Panel member William Krummel wrote the fire department should "significantly increase minority representation through active and imaginative recruiting" and encourage the advancement of minority members. He suggested the department "greatly increase (its) interaction with the minority community, with the emphasis on the community coming to see the (department) as theirs."

McCarthy said the department enjoys a good relationship with the community, noting two recent occasions on which firefighters helped blaze victims after the flames were extinguished. Firefighters found pro bono services for a family that lost everything, and helped pay funeral expenses for a victim in a fatal blaze, he said.

"Is there room for the fire department to expand . . . some of its services or have closer interaction with community groups? Absolutely," McCarthy said.

Carvin Hilliard, another panel member, wrote the department must recruit more women and minorities, and they must be part of the department's "leadership structure." The department has never had a female firefighter.

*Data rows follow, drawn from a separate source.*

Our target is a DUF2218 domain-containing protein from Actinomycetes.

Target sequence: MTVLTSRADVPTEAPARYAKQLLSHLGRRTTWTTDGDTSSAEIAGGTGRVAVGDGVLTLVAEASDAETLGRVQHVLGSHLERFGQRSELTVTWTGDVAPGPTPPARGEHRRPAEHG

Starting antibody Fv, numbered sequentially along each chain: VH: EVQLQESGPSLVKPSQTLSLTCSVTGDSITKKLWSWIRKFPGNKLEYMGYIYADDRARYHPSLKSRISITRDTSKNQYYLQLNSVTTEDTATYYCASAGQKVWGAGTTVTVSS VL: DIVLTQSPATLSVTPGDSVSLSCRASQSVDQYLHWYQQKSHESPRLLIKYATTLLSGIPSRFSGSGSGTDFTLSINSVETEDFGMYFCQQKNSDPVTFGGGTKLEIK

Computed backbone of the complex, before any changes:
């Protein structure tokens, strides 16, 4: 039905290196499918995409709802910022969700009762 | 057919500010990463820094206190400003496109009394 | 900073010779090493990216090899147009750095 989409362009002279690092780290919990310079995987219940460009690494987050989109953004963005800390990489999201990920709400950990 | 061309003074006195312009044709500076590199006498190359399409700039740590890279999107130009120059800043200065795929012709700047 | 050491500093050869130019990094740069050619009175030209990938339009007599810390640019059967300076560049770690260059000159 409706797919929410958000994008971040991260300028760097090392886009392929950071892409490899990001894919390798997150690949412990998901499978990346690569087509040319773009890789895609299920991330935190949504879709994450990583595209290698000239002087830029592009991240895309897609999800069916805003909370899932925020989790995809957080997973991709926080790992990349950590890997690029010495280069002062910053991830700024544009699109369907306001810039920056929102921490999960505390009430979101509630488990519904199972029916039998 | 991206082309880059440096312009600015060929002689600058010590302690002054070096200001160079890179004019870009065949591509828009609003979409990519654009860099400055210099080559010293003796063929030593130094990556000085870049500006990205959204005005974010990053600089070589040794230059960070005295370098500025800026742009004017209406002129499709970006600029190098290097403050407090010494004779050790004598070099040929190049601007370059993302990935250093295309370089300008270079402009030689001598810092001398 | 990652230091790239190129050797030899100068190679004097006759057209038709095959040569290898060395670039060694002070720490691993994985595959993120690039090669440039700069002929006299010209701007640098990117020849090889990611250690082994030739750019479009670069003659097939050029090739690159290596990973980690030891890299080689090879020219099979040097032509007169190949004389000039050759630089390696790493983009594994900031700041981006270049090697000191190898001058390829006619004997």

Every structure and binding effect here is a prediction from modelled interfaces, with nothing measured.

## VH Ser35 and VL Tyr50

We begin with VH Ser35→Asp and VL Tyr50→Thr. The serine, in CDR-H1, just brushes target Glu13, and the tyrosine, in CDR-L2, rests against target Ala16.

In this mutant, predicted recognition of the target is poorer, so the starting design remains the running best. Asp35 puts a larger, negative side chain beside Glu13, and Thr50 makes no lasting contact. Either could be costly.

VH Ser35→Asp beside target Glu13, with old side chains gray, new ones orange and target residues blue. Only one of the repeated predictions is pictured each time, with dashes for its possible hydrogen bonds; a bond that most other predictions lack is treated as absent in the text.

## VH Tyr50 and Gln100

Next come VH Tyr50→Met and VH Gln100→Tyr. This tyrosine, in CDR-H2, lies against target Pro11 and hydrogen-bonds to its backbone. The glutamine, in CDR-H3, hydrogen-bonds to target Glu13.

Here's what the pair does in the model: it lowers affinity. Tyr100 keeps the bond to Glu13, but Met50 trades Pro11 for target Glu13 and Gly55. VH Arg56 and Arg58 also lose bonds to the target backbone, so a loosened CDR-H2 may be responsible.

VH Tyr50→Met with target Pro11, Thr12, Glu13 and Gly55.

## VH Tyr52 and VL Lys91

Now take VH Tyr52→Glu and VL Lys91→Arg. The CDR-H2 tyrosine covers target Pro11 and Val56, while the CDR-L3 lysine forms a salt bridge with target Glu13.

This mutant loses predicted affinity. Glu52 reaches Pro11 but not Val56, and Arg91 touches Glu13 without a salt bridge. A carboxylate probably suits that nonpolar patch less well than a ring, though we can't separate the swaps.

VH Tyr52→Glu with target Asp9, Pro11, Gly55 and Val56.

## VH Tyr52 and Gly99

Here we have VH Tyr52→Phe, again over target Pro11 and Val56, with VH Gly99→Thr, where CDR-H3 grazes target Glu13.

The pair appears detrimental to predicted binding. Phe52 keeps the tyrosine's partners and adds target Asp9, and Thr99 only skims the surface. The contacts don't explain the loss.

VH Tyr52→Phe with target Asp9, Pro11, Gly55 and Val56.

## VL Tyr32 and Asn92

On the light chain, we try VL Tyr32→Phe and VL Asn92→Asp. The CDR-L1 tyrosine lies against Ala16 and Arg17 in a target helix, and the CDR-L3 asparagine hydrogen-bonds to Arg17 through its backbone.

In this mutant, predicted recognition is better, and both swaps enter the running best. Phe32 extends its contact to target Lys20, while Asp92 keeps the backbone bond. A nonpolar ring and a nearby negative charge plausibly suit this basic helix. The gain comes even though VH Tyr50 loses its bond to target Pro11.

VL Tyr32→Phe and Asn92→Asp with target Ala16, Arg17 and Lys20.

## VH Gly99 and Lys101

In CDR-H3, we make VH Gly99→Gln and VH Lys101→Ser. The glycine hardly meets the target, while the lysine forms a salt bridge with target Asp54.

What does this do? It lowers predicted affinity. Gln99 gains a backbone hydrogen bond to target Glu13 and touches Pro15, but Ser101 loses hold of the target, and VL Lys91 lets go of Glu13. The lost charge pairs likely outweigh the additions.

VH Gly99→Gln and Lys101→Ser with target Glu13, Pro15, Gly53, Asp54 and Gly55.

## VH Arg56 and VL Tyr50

Hilliard recommended having McCarthy report quarterly to the Health, Welfare and Public Safety Committee on the department's progress in hiring more women and minorities.

McCarthy reiterated a sentiment he's repeated publicly: that the fire department should reflect the diverse community it serves.

The department examined "best practices" across the country for minority recruitment and employment. When tests for prospective firefighters and promotional exams are administered, the department wants to ensure there is no "built-in bias," McCarthy said.

Changes were made for the most recent entry-level testing process last year, attracting double the number of minority candidates it did in 2001, he said.

"That still didn't resolve the issue of increasing (minority) employment," McCarthy said.

While the results of last year's test will remain valid for two to three years, the chief said recruitment must be ongoing and not occur only in the months before the next test.

Bolden wrote that fire department attitudes toward "racial banter" were "much too passive;" Romano recommended city departments collaborate to create a code of conduct manual for employees.

The fire department plans to create such a manual in accordance with a recommendation from 3-D Seminars LLC, a firm hired to study race relations at the department after the controversy surrounding the firehouse video.

The manual, to be written with 3-D, will address appropriate language and behavior. It will outline ways that members of each level of the department's hierarchy should respond to inappropriateness, McCarthy said.